Immunotherapy: A Paradigm Shift
The introduction of immune checkpoint inhibitors—nivolumab, pembrolizumab, atezolizumab, durvalumab, and others—has redefined the therapeutic landscape for advanced NSCLC. Previously, five-year survival for metastatic NSCLC was just 5.5%; immunotherapy has tripled this figure to approximately 18% in selected patients. These therapies work by unleashing the patient’s own immune system against the tumor, and are now approved in both monotherapy and combination regimens, with ongoing research into biomarkers to optimize patient selection.

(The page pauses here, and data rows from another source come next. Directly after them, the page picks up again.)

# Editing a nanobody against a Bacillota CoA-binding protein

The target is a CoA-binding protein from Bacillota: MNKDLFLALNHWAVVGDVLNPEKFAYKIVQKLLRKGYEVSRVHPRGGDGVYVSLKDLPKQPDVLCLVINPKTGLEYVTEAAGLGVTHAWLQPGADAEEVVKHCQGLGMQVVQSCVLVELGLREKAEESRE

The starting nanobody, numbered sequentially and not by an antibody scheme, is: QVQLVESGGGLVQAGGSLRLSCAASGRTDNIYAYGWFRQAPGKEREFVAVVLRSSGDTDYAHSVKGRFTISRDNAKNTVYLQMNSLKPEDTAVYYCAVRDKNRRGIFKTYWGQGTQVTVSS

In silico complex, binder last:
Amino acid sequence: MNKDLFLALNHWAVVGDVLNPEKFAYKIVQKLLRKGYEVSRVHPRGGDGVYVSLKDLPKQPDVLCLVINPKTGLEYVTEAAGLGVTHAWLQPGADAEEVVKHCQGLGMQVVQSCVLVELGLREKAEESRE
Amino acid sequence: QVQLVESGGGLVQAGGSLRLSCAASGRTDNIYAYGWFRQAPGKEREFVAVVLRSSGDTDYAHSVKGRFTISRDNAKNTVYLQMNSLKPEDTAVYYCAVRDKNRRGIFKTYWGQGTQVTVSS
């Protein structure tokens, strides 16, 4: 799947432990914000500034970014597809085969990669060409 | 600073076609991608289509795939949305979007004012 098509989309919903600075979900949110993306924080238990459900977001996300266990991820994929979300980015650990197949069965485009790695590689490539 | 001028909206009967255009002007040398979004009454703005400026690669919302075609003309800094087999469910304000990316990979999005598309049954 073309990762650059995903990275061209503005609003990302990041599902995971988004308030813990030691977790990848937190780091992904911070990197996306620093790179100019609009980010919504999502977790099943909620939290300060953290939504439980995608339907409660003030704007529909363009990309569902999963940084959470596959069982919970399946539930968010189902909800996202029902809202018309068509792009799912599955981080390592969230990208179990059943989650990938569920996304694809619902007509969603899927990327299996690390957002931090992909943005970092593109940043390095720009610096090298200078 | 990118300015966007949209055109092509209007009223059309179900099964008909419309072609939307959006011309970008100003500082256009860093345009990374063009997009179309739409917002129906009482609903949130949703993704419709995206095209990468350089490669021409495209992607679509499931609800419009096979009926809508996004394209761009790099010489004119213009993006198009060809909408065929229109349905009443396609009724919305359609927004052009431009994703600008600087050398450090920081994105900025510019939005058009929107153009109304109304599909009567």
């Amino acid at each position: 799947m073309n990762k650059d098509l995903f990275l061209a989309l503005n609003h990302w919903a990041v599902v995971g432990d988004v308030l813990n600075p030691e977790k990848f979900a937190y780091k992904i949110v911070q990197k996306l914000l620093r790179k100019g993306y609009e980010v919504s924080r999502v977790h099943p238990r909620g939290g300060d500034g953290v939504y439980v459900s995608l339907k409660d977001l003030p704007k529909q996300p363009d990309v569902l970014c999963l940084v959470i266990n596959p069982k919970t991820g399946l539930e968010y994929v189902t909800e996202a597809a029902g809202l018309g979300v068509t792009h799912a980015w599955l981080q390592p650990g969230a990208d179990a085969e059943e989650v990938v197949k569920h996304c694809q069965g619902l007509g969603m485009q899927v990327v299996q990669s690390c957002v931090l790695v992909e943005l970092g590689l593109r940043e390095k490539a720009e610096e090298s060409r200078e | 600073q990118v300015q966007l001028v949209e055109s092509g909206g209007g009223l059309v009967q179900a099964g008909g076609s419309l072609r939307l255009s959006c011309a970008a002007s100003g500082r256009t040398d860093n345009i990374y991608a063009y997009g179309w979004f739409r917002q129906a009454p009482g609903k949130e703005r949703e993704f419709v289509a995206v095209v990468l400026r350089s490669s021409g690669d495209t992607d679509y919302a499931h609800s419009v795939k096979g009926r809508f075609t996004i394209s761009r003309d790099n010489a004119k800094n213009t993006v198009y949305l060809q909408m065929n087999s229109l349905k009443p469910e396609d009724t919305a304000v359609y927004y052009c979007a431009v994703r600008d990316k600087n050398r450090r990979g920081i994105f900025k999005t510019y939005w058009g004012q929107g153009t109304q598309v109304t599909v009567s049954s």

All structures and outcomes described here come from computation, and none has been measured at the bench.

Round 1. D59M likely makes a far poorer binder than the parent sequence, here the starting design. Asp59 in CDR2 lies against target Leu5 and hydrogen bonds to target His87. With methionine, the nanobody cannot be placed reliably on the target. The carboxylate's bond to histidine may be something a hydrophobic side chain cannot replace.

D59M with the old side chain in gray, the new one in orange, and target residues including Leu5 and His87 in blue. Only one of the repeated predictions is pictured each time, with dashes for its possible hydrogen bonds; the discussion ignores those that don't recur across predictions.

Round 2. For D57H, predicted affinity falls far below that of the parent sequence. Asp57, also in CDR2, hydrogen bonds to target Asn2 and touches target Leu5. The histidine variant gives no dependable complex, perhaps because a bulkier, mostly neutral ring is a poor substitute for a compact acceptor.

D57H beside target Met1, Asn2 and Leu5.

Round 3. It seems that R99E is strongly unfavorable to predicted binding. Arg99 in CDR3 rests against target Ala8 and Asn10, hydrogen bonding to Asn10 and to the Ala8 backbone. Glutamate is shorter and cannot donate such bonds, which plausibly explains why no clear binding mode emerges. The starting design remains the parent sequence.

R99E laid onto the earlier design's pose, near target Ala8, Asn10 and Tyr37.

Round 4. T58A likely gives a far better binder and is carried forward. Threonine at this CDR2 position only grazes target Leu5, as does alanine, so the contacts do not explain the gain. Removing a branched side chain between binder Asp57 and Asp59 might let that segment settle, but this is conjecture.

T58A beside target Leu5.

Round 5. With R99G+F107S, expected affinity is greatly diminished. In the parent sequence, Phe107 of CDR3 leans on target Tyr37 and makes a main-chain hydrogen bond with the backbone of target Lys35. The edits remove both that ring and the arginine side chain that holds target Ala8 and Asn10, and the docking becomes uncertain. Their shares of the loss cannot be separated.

Antibody-Drug Conjugates and Bispecific Antibodies: The Next Frontier
Beyond small molecules and monoclonal antibodies, innovative modalities like antibody-drug conjugates (ADCs) and bispecific antibodies have entered clinical practice. Examples include trastuzumab deruxtecan (Enhertu) for HER2-mutant NSCLC, telisotuzumab vedotin for MET, and datopotamab deruxtecan for TROP2. Bispecifics such as amivantamab (EGFR/MET), zenocutuzumab (HER2/HER3), and ivonescimab (PD-1/VEGF) offer multi-targeting potential.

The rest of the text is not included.